After seeing profits fall into the red in the fourth quarter, mortgage bankers saw profits inch back into the black in the first quarter – this despite falling origination volume – the Mortgage Bankers Association’s (MBA) Mortgage Bankers Performance Report shows.
During the fourth quarter, mortgage lenders reporting their data to the MBA saw an average net loss of about $200 per loan – however, in the first quarter, they reported a net gain of $285.
Production costs, however, continued to rise. Total loan production expenses including commissions, compensation, occupancy, equipment and other production expenses and corporate allocations increased to a study high of $9,299 per loan, up from $8,611 in the fourth quarter.

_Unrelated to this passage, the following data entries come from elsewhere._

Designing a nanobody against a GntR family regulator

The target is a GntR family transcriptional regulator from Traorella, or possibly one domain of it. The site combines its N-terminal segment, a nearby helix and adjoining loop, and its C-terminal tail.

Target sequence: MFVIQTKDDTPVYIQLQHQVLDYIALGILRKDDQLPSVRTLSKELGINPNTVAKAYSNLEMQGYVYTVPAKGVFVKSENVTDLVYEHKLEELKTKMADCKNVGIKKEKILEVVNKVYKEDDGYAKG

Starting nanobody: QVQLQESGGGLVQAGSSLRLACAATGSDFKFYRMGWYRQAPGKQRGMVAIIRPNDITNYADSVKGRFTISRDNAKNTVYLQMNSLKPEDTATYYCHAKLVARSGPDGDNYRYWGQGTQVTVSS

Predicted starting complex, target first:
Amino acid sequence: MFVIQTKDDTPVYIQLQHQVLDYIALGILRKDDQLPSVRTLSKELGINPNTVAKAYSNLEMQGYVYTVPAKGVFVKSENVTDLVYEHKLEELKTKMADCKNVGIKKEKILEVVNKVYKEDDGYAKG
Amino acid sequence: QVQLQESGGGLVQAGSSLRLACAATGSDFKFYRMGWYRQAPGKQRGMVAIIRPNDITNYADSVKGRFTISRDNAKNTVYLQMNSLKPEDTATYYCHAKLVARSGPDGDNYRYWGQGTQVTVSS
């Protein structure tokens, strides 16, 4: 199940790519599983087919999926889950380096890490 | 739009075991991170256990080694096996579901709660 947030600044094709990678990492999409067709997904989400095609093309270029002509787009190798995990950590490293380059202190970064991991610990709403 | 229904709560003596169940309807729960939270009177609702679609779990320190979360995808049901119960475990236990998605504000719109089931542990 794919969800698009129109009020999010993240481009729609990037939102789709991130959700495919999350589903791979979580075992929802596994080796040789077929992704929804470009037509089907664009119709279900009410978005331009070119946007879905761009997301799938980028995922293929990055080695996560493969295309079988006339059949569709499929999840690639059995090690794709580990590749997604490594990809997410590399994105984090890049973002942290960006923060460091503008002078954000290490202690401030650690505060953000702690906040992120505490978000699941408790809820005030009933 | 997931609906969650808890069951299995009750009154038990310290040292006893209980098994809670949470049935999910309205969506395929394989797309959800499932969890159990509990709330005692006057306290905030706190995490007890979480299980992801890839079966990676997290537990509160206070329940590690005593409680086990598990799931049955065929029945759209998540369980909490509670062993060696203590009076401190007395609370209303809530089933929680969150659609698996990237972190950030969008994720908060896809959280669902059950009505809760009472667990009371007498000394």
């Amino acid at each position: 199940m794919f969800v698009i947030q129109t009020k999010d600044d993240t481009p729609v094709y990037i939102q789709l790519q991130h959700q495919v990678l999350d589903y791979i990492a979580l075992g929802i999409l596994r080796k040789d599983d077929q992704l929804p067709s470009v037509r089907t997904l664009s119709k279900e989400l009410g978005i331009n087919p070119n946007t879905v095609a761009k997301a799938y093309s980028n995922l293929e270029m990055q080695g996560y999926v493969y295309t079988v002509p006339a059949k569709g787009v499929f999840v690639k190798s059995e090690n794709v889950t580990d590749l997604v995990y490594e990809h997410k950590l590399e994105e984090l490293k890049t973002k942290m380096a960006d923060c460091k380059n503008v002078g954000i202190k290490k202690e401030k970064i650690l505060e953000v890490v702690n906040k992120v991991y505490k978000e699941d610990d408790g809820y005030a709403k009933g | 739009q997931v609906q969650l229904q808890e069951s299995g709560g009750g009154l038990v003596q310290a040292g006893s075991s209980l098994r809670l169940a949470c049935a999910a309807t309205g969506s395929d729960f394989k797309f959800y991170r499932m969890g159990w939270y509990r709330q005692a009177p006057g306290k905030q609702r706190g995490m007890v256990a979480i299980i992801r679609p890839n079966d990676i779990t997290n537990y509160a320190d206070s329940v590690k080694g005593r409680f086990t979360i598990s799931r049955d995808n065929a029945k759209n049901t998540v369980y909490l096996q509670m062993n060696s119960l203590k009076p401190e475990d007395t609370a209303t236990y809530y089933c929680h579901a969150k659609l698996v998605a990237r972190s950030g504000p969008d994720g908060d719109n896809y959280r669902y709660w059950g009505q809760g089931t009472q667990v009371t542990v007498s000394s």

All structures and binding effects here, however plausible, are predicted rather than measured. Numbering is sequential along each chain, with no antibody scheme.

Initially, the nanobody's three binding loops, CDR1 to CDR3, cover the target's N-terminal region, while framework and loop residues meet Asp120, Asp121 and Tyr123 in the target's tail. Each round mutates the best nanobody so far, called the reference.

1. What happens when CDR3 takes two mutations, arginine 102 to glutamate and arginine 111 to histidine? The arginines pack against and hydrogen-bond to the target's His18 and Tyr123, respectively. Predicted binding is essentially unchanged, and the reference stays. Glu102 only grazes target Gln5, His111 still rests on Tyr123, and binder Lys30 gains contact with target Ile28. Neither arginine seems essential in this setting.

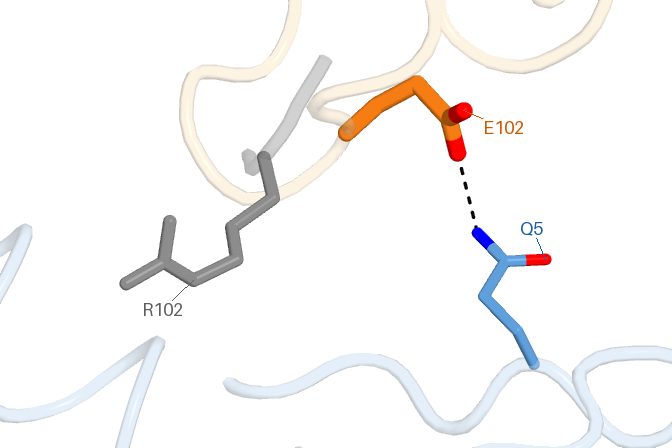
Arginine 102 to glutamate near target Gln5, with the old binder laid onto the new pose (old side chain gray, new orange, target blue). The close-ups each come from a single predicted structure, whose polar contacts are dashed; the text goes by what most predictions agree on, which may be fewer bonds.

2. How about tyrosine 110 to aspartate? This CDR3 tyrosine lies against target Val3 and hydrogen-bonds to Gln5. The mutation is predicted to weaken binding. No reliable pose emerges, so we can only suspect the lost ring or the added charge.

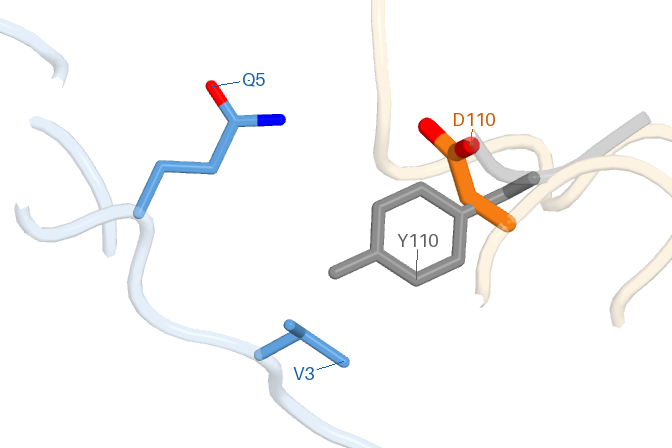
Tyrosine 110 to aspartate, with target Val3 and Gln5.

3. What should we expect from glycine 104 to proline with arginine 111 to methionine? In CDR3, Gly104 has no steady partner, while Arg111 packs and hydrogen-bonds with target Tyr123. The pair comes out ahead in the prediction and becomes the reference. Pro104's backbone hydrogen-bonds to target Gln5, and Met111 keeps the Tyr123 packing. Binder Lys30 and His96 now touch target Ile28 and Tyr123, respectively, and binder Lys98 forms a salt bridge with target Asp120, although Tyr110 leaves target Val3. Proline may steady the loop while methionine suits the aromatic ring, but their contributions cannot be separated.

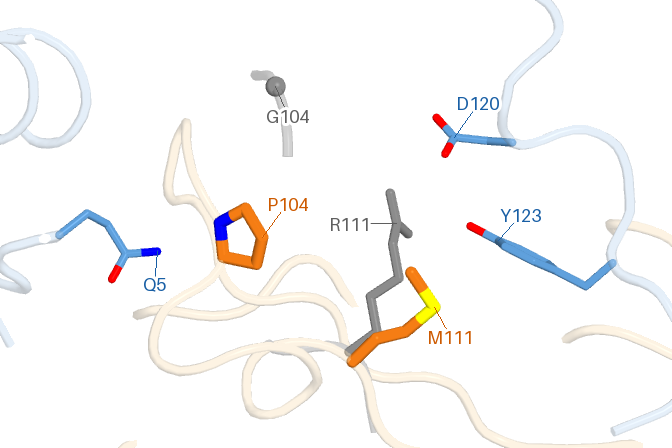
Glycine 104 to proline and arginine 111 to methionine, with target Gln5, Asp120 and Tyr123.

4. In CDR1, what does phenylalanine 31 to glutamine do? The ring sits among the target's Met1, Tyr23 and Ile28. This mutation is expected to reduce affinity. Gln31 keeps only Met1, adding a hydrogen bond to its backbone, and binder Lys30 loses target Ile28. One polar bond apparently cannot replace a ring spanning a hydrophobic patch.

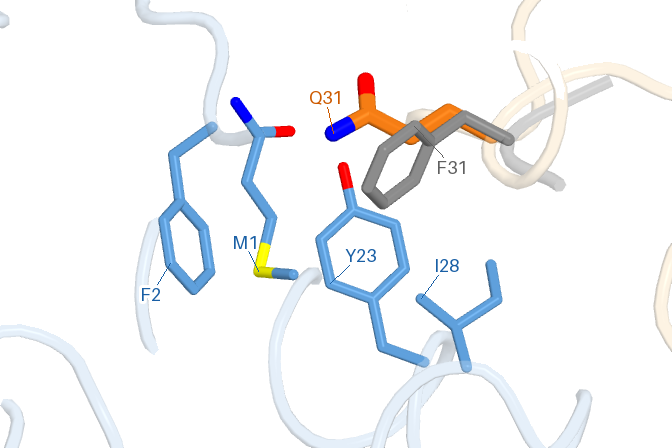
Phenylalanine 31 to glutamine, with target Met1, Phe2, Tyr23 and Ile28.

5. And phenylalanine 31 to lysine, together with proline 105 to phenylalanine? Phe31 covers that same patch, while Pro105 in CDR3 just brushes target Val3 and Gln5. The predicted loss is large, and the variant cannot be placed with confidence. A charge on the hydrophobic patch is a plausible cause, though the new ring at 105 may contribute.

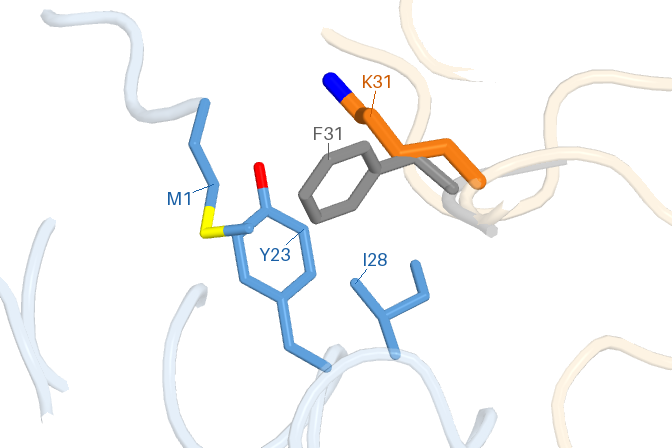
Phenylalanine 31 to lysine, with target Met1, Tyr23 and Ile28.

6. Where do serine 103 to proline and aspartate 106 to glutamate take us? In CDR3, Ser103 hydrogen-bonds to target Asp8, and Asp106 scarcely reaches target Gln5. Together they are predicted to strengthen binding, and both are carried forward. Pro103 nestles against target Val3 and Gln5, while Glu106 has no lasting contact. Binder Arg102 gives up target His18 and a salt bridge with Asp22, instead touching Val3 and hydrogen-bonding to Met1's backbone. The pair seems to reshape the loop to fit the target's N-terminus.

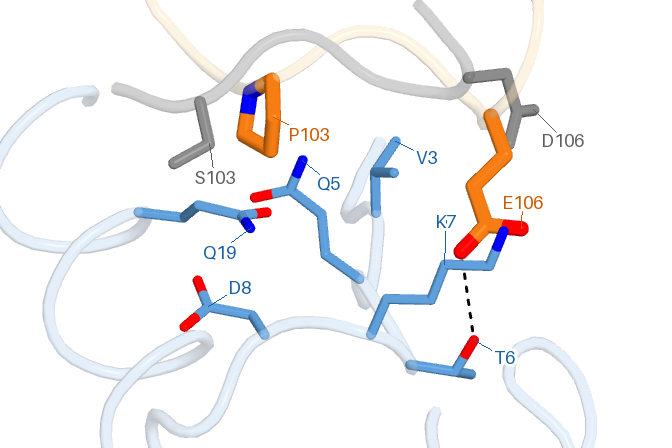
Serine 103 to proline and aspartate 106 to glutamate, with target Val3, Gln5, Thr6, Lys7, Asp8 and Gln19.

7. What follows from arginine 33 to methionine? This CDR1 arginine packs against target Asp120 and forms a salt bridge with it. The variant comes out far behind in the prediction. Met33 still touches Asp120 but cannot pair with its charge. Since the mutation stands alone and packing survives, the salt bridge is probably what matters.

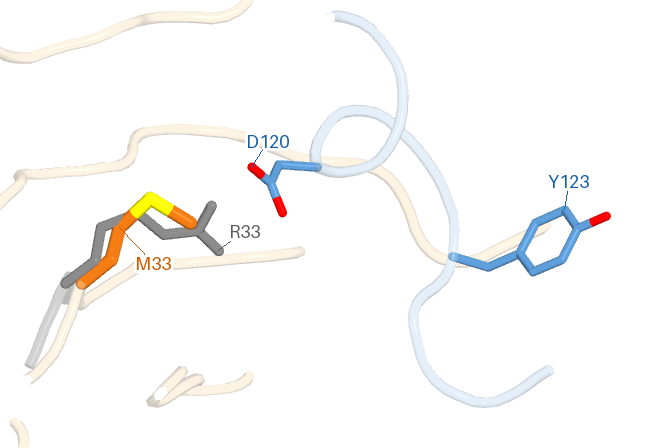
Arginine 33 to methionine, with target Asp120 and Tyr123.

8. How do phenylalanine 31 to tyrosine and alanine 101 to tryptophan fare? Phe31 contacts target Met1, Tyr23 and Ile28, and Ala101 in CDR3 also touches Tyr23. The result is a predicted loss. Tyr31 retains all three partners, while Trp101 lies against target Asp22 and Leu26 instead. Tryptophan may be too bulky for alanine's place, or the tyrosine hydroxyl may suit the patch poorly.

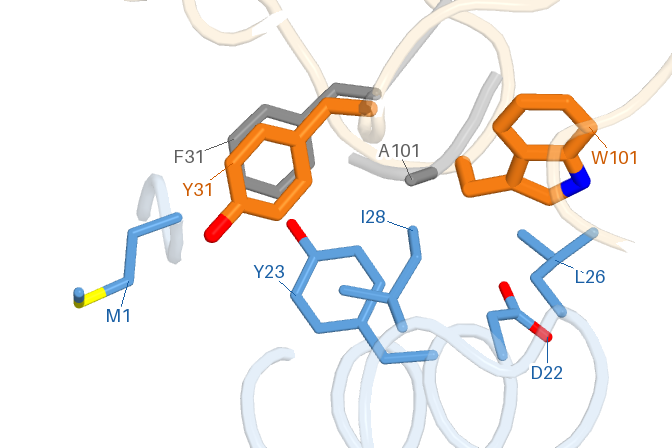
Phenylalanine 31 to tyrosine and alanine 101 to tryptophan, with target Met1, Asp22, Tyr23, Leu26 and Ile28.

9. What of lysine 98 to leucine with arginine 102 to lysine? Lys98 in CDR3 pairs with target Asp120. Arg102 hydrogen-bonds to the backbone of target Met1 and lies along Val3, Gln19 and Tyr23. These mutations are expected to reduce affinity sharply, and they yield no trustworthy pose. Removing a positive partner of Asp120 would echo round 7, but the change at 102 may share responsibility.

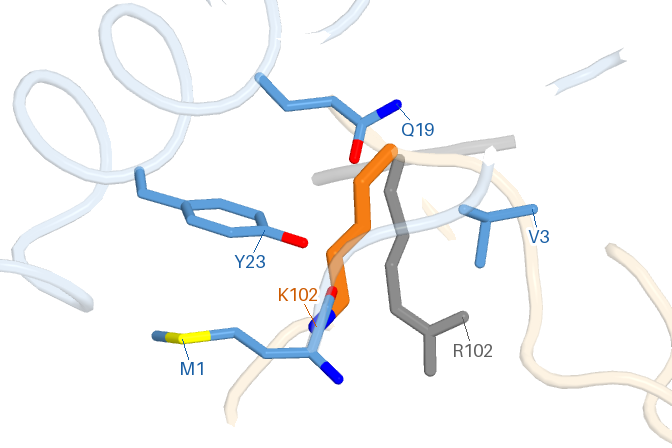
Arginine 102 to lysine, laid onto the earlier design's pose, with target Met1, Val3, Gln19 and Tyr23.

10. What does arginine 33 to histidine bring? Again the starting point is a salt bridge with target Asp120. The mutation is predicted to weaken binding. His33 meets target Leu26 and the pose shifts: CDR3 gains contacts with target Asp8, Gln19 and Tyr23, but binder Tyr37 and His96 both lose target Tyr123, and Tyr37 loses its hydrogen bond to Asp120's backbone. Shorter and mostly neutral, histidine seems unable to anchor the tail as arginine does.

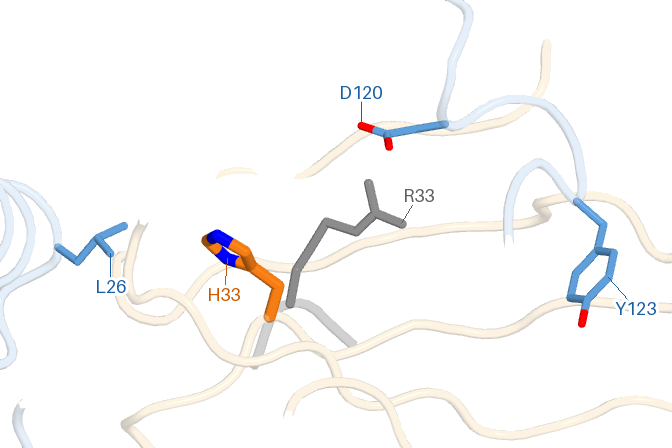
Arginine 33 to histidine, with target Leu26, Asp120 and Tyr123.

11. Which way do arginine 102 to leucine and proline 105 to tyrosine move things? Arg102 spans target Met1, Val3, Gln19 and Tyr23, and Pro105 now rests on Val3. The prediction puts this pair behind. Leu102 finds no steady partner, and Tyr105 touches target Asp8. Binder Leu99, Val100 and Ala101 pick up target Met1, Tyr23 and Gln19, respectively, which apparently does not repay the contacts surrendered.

Personnel expenses averaged $5,931 per loan, up from $5,636 in the fourth quarter.
Marina Walsh, vice president of industry analysis for the MBA, says the improvement in profits
is “a welcoming sign following a very difficult end of 2018, in which profitability reached its lowest level since our survey’s inception in 2008.”
“Mortgage application volume picked up strongly toward the end of the first quarter as rates dropped, increasing the pipeline of loans for the second quarter,” Walsh explains in a statement. “Given the drop in rates, lenders also enjoyed a boost in secondary marketing gains.”
The average pre-tax production profit was seven basis points (bps) in the first quarter, up from an average net production loss of 11 bps in the fourth quarter.
Total production revenue (fee income, net secondary marking income and warehouse spread) increased to 393 bps, up from 351 bps in the fourth quarter.
On a per-loan basis, production revenues increased to a study high $9,584 per loan, up from $8,411 per loan in the fourth quarter.
Net secondary marketing income increased to 308 bps in the first quarter, up from 269 bps in the fourth quarter.
On a per-loan basis, net secondary marketing income increased to $7,591 from $6,466.
Average production volume was $385 million per company in the first quarter, down from $440 million per company in the fourth quarter.
The average pull-through rate (loan closings to applications) was 69%, down from 75%.